*** Opening Data provided ***

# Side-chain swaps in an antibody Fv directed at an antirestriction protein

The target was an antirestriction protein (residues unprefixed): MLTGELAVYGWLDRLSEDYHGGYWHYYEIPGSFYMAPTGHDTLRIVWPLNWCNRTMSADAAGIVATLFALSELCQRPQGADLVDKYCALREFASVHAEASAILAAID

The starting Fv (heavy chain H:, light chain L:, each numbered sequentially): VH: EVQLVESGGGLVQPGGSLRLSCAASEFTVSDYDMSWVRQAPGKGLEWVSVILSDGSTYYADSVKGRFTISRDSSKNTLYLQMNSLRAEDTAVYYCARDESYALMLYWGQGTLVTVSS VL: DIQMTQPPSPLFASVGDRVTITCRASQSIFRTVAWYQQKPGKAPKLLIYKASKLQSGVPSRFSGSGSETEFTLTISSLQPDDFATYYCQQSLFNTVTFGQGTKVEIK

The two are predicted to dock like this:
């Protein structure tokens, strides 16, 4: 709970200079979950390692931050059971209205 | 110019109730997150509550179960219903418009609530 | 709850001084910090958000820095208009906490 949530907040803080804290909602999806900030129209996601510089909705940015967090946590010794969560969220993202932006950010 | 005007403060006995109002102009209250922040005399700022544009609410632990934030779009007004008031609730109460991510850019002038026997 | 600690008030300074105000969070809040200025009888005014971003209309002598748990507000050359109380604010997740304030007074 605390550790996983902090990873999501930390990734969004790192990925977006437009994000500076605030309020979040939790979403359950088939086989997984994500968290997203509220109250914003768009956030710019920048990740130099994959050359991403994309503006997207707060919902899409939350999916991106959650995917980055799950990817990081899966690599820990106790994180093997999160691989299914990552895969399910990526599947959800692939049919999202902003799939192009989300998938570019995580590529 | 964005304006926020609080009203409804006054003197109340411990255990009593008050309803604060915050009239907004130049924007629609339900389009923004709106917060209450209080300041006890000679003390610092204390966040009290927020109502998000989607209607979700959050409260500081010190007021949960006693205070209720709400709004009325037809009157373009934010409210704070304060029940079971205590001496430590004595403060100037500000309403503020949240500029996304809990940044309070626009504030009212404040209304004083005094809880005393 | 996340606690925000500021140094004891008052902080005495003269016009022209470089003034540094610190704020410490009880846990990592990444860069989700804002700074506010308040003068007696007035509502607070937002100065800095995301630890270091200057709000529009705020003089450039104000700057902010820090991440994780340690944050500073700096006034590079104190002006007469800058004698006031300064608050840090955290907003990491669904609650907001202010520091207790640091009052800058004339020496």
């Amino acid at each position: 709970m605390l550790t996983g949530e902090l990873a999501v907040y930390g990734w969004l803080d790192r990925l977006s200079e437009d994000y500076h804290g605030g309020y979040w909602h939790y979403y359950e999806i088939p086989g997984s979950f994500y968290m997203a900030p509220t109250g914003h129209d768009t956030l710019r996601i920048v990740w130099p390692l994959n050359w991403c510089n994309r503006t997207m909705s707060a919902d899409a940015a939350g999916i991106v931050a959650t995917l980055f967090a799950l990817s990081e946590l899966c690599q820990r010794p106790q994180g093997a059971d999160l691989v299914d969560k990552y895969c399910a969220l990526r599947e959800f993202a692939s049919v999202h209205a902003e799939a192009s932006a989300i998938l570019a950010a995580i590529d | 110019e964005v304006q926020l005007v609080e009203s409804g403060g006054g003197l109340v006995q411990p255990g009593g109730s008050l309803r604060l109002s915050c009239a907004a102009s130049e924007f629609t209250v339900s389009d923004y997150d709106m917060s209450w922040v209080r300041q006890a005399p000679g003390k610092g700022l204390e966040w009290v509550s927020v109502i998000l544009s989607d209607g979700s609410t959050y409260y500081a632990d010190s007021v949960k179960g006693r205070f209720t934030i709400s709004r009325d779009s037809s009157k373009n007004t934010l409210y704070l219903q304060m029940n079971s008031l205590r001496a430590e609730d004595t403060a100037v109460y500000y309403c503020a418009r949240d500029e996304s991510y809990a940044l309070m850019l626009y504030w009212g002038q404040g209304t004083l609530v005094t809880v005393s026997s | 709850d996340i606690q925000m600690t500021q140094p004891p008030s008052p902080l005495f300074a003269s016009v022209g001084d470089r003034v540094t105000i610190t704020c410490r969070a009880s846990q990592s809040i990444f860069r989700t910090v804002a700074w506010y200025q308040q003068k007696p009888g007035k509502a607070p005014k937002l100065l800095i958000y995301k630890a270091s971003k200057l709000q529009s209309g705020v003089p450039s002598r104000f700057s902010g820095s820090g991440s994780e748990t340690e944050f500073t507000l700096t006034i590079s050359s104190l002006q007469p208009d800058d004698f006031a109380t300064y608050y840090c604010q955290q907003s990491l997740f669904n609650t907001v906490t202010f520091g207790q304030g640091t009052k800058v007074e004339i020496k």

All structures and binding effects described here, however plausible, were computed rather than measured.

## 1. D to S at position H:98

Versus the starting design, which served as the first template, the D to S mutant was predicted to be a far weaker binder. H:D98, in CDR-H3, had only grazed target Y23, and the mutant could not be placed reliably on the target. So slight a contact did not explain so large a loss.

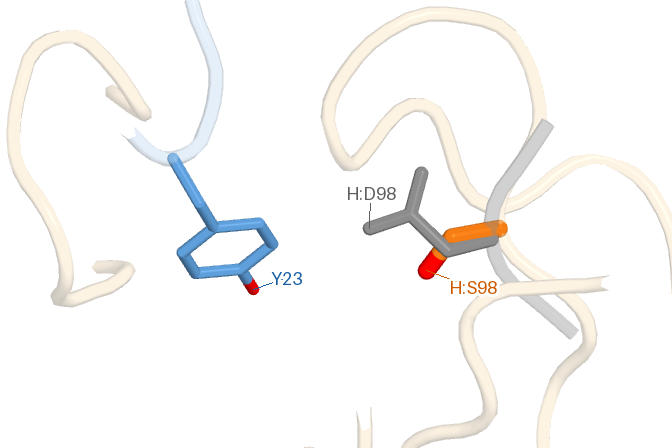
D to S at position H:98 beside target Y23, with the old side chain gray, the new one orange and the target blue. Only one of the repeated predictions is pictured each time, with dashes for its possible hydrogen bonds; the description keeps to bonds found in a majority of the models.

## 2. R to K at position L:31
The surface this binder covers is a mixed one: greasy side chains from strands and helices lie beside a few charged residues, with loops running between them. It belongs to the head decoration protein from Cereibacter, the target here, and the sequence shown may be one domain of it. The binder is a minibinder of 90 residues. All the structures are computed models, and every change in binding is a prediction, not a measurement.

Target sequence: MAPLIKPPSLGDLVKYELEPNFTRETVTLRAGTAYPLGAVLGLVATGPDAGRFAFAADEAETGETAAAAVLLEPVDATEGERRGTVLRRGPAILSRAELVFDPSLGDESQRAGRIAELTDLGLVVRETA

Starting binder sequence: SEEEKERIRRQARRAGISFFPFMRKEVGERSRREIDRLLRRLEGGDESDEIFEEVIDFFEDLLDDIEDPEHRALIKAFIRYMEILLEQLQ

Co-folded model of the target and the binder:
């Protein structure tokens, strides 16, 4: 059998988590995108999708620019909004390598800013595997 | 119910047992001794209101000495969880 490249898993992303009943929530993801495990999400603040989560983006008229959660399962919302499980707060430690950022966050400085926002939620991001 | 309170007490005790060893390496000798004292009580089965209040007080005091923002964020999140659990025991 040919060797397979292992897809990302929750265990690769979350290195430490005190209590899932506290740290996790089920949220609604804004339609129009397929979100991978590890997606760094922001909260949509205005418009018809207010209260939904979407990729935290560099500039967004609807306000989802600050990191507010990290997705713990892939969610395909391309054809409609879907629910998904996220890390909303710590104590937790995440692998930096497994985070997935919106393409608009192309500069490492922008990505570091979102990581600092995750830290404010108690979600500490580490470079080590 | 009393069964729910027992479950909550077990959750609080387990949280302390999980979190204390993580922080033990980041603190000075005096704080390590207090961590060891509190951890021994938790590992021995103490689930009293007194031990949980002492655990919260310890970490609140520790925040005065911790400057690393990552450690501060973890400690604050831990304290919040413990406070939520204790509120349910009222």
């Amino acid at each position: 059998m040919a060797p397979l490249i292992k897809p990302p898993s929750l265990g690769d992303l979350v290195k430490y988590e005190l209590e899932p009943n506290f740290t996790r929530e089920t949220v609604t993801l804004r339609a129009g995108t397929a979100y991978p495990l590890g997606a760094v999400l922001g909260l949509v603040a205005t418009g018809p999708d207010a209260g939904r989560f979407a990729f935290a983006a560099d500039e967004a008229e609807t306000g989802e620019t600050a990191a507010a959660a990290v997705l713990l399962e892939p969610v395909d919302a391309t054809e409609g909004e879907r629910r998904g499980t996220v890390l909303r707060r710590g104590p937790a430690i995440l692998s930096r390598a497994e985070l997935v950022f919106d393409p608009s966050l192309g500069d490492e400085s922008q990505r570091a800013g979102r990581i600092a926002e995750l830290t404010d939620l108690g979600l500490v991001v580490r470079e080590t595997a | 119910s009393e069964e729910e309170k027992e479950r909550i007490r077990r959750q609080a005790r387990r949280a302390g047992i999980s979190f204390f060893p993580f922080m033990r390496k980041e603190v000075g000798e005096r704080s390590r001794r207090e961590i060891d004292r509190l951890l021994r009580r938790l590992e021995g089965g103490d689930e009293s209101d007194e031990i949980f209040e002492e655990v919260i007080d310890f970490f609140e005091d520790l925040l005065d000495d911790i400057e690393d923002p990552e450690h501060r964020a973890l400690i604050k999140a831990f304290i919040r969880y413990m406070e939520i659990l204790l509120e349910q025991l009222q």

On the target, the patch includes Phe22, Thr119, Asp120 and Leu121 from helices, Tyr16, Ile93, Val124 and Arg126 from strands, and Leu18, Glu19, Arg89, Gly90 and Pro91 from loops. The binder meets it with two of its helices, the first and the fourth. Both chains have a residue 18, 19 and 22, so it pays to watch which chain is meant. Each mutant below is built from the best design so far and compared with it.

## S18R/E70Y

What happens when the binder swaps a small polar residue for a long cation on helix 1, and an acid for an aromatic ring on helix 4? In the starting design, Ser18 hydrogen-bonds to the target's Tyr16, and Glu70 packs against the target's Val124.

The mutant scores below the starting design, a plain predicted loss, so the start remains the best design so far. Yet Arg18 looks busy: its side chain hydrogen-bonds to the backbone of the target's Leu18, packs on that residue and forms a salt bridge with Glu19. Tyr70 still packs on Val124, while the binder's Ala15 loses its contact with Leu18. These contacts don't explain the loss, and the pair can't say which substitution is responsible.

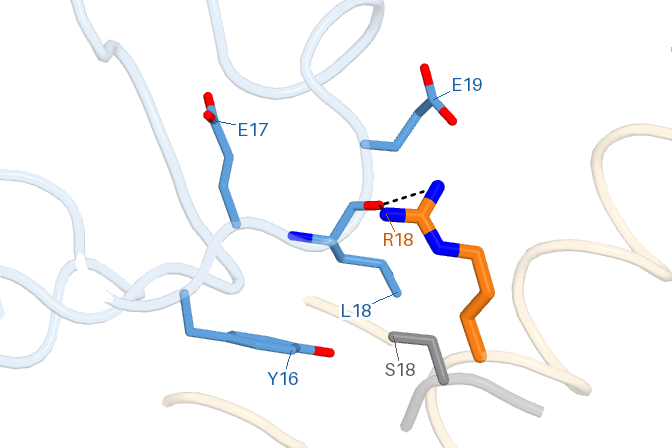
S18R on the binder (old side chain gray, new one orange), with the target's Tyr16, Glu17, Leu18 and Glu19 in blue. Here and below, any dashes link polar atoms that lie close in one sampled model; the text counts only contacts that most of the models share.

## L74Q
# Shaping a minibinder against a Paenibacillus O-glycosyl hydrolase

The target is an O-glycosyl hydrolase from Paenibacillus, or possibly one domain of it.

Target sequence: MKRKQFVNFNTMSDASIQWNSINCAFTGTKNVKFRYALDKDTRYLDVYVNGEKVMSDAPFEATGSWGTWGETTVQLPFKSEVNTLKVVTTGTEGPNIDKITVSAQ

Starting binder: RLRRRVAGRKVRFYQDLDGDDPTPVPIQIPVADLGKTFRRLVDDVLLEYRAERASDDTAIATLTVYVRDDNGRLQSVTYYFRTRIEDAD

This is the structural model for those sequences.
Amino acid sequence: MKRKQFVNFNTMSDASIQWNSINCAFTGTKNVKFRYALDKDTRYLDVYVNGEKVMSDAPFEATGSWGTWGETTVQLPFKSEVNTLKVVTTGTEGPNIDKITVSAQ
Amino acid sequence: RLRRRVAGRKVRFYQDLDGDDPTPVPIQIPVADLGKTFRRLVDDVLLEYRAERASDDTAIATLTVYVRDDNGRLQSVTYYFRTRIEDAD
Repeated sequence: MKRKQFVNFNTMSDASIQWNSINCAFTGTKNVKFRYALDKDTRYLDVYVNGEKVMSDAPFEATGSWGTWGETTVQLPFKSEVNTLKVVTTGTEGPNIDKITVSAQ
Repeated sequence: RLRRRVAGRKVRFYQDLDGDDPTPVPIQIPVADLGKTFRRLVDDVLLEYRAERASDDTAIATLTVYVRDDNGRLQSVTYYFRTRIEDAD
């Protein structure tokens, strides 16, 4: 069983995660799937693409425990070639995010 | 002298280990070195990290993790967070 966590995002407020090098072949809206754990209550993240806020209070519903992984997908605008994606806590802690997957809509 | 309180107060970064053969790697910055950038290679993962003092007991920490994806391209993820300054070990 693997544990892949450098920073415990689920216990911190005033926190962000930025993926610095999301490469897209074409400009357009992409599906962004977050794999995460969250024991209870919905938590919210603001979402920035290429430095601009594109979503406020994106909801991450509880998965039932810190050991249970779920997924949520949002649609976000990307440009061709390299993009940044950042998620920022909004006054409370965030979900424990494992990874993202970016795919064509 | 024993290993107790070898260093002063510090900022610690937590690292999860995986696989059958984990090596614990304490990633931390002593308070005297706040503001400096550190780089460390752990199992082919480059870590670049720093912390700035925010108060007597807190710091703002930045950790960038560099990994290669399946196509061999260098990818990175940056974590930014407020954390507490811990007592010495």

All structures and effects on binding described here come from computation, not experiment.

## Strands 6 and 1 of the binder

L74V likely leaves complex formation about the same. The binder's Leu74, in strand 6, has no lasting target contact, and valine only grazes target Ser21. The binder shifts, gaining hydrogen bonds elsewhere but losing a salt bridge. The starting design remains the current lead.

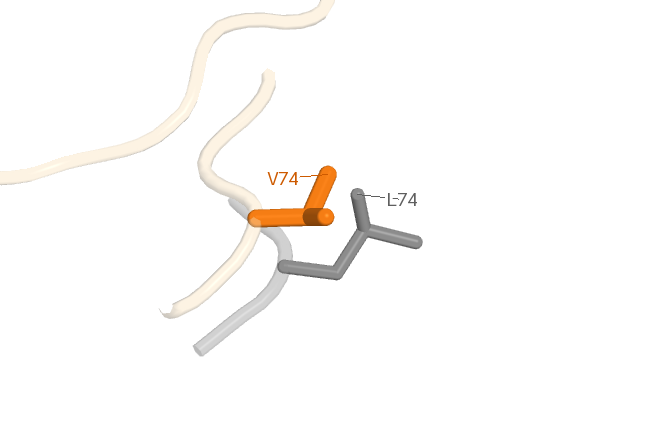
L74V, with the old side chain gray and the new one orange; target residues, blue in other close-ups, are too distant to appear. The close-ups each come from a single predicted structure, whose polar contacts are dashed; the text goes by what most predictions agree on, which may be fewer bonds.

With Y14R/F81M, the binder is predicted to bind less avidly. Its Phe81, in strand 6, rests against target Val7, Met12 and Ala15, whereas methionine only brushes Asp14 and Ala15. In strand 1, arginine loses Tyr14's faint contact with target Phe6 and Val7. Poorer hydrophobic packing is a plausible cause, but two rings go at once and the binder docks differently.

*** Closing Data provided ***

» **Exercise**
Check each line in the records above for the word "described". Return those that have it.

» **Completed exercise**
All structures and binding effects described here, however plausible, were computed rather than measured.
All structures and effects on binding described here come from computation, not experiment.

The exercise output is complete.